Main endpoint for chat completions. Supports different models:

  • direct-chat: Direct interaction with the LLM
  • graphrag-local-search:latest: Local search using GraphRAG
  • graphrag-global-search:latest: Global search using GraphRAG
  • duckduckgo-search:latest: Web search using DuckDuckGo
  • full-model:latest: Combined search using all available models

/v1/prompt_tune (POST)

Initiates prompt tuning process in the background.

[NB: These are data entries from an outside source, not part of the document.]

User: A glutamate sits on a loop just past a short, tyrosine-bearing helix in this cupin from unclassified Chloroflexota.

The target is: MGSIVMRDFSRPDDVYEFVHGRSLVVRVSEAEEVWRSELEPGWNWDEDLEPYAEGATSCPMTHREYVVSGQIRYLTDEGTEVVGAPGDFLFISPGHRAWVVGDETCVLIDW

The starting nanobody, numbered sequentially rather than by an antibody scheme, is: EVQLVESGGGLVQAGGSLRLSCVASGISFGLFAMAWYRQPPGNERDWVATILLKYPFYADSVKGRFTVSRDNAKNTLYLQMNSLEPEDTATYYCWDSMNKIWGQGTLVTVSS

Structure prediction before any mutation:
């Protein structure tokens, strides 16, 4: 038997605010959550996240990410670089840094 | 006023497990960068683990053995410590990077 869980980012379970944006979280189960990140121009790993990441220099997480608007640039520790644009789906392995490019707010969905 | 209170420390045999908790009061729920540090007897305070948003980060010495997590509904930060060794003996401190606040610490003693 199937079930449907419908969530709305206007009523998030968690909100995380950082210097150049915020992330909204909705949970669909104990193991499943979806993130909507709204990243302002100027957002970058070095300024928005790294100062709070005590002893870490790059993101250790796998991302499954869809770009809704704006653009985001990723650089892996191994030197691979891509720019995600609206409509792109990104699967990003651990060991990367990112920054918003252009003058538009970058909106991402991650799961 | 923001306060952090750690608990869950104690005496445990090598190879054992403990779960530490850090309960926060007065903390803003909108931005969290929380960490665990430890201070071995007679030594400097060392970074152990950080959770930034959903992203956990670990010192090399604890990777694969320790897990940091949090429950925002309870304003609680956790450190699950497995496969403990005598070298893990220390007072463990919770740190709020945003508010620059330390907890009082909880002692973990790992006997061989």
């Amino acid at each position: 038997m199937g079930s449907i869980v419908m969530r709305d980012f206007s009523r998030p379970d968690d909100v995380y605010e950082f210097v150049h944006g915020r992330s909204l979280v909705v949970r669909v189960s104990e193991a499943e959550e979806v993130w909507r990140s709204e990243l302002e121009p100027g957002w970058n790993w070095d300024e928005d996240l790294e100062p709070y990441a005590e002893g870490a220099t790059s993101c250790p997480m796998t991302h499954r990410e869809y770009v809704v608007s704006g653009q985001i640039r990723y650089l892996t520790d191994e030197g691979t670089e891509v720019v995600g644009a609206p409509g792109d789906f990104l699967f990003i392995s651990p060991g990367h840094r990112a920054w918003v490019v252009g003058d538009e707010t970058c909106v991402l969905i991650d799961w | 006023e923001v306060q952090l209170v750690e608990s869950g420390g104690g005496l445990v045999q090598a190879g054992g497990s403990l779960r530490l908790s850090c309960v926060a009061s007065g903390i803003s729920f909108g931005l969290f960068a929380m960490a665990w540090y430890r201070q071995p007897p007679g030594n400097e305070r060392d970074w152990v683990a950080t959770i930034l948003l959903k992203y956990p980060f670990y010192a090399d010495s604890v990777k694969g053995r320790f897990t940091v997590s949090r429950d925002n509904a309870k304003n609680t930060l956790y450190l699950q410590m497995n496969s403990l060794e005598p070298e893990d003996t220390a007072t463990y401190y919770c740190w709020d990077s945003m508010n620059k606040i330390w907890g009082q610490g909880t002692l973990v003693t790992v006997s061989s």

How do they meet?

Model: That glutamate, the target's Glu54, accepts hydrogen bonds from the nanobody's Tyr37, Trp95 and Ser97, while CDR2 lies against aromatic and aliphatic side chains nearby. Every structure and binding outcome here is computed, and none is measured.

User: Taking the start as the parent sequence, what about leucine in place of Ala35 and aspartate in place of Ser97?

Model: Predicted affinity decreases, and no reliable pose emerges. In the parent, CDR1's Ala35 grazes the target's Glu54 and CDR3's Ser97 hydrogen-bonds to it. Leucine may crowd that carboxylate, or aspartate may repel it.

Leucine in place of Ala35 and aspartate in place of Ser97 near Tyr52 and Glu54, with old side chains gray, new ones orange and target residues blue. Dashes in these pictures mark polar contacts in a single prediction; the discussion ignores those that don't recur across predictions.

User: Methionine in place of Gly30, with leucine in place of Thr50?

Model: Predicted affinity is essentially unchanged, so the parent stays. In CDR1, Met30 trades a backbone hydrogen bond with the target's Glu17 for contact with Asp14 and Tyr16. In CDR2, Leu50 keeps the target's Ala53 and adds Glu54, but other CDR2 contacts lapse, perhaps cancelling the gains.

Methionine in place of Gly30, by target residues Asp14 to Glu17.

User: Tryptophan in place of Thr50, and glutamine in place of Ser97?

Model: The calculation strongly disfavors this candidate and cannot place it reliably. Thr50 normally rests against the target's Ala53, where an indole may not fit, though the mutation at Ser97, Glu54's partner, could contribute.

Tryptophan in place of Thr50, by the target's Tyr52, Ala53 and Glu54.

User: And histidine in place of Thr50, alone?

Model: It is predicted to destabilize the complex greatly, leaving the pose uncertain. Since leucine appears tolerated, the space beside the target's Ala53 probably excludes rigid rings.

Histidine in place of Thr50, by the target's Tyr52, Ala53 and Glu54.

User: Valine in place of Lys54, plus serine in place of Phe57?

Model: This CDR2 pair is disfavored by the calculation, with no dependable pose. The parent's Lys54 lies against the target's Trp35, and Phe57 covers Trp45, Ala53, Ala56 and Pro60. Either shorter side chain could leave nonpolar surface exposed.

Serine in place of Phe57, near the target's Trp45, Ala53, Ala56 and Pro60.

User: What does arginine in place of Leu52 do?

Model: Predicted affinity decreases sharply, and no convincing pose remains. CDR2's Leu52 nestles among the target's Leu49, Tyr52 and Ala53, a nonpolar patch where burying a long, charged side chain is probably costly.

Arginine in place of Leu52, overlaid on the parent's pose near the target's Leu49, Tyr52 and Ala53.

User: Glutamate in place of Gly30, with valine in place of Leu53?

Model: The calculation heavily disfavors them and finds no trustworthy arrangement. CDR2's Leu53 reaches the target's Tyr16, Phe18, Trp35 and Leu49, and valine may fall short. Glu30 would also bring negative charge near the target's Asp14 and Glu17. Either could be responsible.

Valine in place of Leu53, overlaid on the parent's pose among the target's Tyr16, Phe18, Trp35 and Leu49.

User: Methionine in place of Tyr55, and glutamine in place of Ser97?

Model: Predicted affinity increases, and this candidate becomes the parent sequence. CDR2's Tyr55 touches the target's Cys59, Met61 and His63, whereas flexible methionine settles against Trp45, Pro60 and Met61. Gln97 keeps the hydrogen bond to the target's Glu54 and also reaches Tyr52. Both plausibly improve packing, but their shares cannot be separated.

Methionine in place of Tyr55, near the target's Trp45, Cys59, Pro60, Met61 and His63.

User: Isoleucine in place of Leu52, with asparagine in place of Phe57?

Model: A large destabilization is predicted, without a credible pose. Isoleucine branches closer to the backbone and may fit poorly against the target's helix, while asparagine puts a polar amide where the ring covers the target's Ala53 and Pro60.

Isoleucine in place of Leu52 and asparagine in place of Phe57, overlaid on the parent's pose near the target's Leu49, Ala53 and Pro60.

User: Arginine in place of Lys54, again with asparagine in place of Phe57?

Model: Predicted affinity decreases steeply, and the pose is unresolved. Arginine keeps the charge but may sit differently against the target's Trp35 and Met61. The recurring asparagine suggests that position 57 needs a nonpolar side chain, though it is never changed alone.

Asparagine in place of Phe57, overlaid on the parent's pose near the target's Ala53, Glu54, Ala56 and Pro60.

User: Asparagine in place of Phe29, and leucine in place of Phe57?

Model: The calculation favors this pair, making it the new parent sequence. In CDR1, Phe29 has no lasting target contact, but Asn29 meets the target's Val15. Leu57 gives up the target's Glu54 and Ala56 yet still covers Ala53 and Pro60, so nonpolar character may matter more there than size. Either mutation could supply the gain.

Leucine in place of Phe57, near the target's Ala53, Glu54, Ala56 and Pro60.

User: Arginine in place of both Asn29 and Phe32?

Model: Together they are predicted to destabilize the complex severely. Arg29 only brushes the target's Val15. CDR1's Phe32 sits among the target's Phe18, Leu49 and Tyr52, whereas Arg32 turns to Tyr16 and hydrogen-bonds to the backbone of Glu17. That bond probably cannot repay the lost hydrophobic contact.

/v1/prompt_tune_status (GET)

Retrieves the status and logs of the prompt tuning process.

/v1/index (POST)

Starts the indexing process for GraphRAG in the background.

/v1/index_status (GET)

Retrieves the status and logs of the indexing process.

/health (GET)

Health check endpoint.

/v1/models (GET)

Lists available models.

Data Models

The API uses several Pydantic models for request and response handling:

  • Message: Represents a chat message with role and content.
  • QueryOptions: Options for GraphRAG queries, including query type, preset, and community level.
  • ChatCompletionRequest: Request model for chat completions.
  • ChatCompletionResponse: Response model for chat completions.
  • PromptTuneRequest: Request model for prompt tuning.
  • IndexingRequest: Request model for indexing.

Core Functionality

Context Loading

The load_context function loads necessary data for GraphRAG queries, including entities, relationships, reports, text units, and covariates.

Search Engine Setup

setup_search_engines initializes both local and global search engines using the loaded context data.

Query Execution

Different query types are handled by separate functions:

  • run_direct_chat: Sends queries directly to the LLM.
  • run_graphrag_query: Executes GraphRAG queries (local or global).
  • run_duckduckgo_search: Performs web searches using DuckDuckGo.
  • run_full_model_search: Combines results from all search types.

Background Tasks

Long-running tasks like prompt tuning and indexing are executed as background tasks to prevent blocking the API.

Usage Examples

Sending a GraphRAG Query

import requests

url = "http://localhost:8012/v1/chat/completions"
payload = {
    "model": "graphrag-local-search:latest",
    "messages": [{"role": "user", "content": "What is GraphRAG?"}],
    "query_options": {
        "query_type": "local-search",
        "selected_folder": "your_indexed_folder",
        "community_level": 2,
        "response_type": "Multiple Paragraphs"
    }
}
response = requests.post(url, json=payload)
print(response.json())

Starting Indexing Process

import requests

url = "http://localhost:8012/v1/index"
payload = {
    "llm_model": "your_llm_model",
    "embed_model": "your_embed_model",
    "root": "./indexing",
    "verbose": True,
    "emit": ["parquet", "csv"]
}
response = requests.post(url, json=payload)
print(response.json())

Configuration

The API can be configured through:

  1. Environment variables
  2. A config.yaml file (path specified by GRAPHRAG_CONFIG environment variable)
  3. Command-line arguments when starting the server

Key configuration options:

  • llm_model: The language model to use
  • embedding_model: The embedding model for vector representations
  • community_level: Depth of community analysis in GraphRAG
  • token_limit: Maximum tokens for context
  • api_key: API key for LLM service
  • api_base: Base URL for LLM API
  • api_type: Type of API (e.g., "openai")

Troubleshooting

  1. If you encounter connection errors with Ollama, ensure the service is running and accessible.
  2. For "context loading failed" errors, check that the indexed data is present in the specified output folder.
  3. If prompt tuning or indexing processes fail, review the logs using the respective status endpoints.
  4. For performance issues, consider adjusting the community_level and token_limit settings.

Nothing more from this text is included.